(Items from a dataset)
◇ ◇ ◇

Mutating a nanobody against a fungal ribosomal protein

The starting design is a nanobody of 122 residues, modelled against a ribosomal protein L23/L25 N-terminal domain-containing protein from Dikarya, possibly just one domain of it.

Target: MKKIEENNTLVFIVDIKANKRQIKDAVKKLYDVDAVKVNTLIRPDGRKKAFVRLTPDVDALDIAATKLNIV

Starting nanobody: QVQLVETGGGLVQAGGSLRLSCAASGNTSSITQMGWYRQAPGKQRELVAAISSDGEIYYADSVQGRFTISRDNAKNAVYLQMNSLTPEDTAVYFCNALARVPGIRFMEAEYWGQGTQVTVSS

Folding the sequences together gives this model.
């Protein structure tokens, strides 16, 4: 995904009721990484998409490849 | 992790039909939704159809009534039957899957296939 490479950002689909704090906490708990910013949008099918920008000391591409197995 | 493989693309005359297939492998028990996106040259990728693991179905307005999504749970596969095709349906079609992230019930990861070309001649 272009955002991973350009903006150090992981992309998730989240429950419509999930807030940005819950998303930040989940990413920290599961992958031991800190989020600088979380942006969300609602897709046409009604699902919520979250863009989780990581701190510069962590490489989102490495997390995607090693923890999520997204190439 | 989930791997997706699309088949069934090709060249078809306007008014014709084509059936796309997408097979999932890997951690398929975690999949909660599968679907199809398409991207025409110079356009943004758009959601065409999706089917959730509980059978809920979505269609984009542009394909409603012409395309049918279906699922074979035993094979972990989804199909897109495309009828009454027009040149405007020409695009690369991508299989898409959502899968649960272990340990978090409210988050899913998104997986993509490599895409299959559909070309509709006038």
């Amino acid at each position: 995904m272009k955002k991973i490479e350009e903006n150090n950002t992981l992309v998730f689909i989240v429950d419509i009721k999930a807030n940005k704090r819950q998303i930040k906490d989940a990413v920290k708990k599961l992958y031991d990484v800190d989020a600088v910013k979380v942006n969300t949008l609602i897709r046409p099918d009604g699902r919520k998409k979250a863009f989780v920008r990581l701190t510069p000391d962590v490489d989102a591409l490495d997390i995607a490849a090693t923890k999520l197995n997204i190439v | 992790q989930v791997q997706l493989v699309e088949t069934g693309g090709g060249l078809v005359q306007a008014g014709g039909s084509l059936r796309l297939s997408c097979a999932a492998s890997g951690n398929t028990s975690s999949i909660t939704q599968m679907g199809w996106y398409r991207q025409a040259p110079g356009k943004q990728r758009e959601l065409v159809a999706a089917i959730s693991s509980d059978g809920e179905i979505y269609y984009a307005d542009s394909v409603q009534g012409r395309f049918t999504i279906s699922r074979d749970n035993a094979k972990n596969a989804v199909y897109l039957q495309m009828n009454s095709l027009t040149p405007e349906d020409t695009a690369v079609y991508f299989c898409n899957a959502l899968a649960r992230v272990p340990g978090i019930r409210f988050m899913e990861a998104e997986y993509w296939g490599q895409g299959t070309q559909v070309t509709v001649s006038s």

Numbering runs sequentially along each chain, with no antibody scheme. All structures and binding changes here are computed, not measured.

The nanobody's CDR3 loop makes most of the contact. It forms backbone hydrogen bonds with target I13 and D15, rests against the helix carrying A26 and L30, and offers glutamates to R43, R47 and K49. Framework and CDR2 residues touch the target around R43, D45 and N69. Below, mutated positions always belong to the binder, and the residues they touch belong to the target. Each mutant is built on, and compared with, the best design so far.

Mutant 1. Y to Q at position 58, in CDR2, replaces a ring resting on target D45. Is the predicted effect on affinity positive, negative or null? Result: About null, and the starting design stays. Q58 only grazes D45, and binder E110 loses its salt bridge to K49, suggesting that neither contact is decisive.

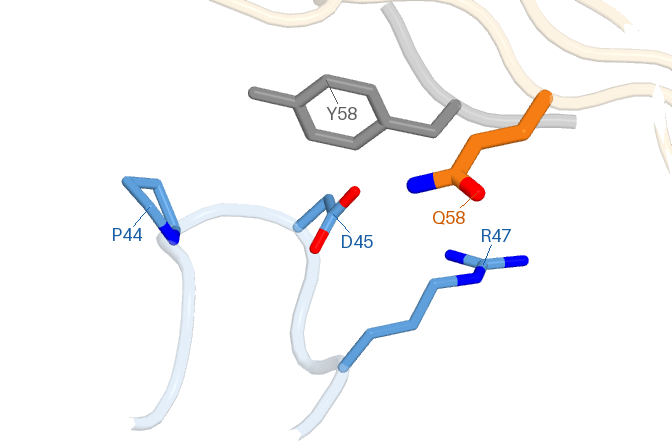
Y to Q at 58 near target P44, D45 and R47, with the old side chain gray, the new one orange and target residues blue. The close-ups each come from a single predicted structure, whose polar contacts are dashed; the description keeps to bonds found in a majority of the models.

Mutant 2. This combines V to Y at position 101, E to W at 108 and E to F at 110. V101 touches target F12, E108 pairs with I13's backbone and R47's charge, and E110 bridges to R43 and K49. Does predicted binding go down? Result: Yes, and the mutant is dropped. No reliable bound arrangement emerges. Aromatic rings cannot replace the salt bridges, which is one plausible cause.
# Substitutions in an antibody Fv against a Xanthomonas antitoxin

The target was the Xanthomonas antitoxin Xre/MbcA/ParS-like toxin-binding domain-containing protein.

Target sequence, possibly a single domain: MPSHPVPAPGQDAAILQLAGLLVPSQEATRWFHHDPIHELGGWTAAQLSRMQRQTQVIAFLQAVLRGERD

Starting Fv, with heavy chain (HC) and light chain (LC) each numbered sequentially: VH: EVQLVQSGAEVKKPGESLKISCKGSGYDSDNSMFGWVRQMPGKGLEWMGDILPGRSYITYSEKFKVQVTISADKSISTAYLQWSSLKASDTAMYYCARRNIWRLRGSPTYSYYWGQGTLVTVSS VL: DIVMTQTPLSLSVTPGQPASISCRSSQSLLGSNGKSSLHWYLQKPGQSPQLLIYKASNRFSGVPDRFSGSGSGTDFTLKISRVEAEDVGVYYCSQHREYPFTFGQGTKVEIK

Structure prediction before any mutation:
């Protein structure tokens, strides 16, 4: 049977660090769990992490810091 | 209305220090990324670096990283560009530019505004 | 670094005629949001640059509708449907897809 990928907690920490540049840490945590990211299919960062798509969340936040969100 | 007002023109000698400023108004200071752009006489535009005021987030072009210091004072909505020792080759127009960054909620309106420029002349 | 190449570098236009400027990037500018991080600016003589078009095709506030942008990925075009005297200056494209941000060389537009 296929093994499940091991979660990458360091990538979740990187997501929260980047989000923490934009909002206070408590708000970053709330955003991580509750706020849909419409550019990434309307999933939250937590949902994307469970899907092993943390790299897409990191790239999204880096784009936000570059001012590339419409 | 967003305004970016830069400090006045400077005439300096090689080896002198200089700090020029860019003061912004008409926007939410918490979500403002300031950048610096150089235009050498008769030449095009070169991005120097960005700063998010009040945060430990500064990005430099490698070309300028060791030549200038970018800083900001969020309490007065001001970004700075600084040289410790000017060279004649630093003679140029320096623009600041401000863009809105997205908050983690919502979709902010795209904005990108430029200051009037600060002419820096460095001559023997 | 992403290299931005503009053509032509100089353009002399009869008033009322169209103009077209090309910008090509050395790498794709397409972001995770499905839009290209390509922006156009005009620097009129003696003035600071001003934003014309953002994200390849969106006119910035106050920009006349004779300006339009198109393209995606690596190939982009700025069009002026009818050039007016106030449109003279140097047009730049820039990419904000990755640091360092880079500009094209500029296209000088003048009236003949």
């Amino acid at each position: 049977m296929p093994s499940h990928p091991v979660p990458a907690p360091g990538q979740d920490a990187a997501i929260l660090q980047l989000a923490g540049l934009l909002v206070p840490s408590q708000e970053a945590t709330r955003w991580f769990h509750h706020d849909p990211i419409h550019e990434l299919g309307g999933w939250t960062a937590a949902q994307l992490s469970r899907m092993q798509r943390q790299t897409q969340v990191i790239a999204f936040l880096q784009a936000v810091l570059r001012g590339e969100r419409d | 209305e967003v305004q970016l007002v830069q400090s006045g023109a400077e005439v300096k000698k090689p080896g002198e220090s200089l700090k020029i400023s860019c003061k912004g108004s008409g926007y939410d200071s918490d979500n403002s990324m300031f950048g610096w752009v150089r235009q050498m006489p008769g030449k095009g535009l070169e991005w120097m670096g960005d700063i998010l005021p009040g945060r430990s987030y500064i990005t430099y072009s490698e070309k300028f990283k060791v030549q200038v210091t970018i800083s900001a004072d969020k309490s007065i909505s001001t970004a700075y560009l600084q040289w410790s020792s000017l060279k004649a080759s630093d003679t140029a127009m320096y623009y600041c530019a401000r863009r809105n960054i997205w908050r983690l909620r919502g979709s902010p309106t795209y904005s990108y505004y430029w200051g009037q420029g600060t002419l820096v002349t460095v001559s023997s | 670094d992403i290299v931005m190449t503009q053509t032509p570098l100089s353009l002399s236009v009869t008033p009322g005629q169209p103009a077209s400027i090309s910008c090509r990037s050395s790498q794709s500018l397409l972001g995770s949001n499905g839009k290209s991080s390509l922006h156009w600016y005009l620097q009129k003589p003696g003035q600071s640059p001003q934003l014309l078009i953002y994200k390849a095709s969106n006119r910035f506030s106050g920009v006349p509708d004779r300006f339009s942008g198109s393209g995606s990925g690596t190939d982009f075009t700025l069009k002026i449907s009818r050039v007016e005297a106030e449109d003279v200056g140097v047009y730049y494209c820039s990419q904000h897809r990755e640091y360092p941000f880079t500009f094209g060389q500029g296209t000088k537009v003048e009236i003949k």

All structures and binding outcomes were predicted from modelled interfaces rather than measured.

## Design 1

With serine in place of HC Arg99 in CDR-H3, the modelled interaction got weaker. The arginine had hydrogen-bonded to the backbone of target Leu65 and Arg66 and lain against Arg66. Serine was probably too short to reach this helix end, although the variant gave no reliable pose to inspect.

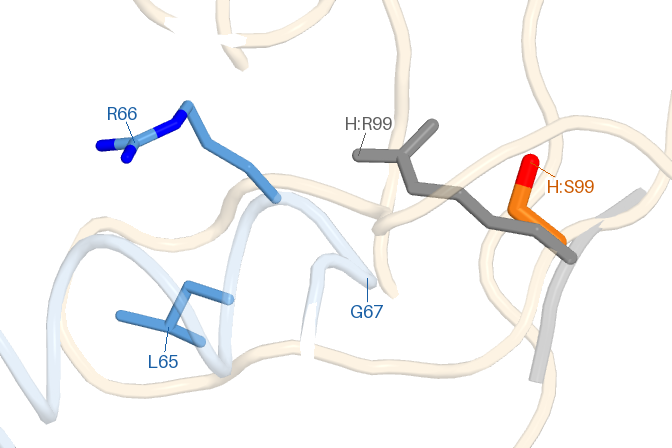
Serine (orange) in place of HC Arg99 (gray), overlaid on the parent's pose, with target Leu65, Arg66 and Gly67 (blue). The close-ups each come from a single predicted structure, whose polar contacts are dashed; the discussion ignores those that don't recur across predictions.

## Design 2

◇ ◇ ◇

▶ [Problem to work on]:
Pull every line containing "structures" from the data.

▶ [Written response]:
Numbering runs sequentially along each chain, with no antibody scheme. All structures and binding changes here are computed, not measured.
All structures and binding outcomes were predicted from modelled interfaces rather than measured.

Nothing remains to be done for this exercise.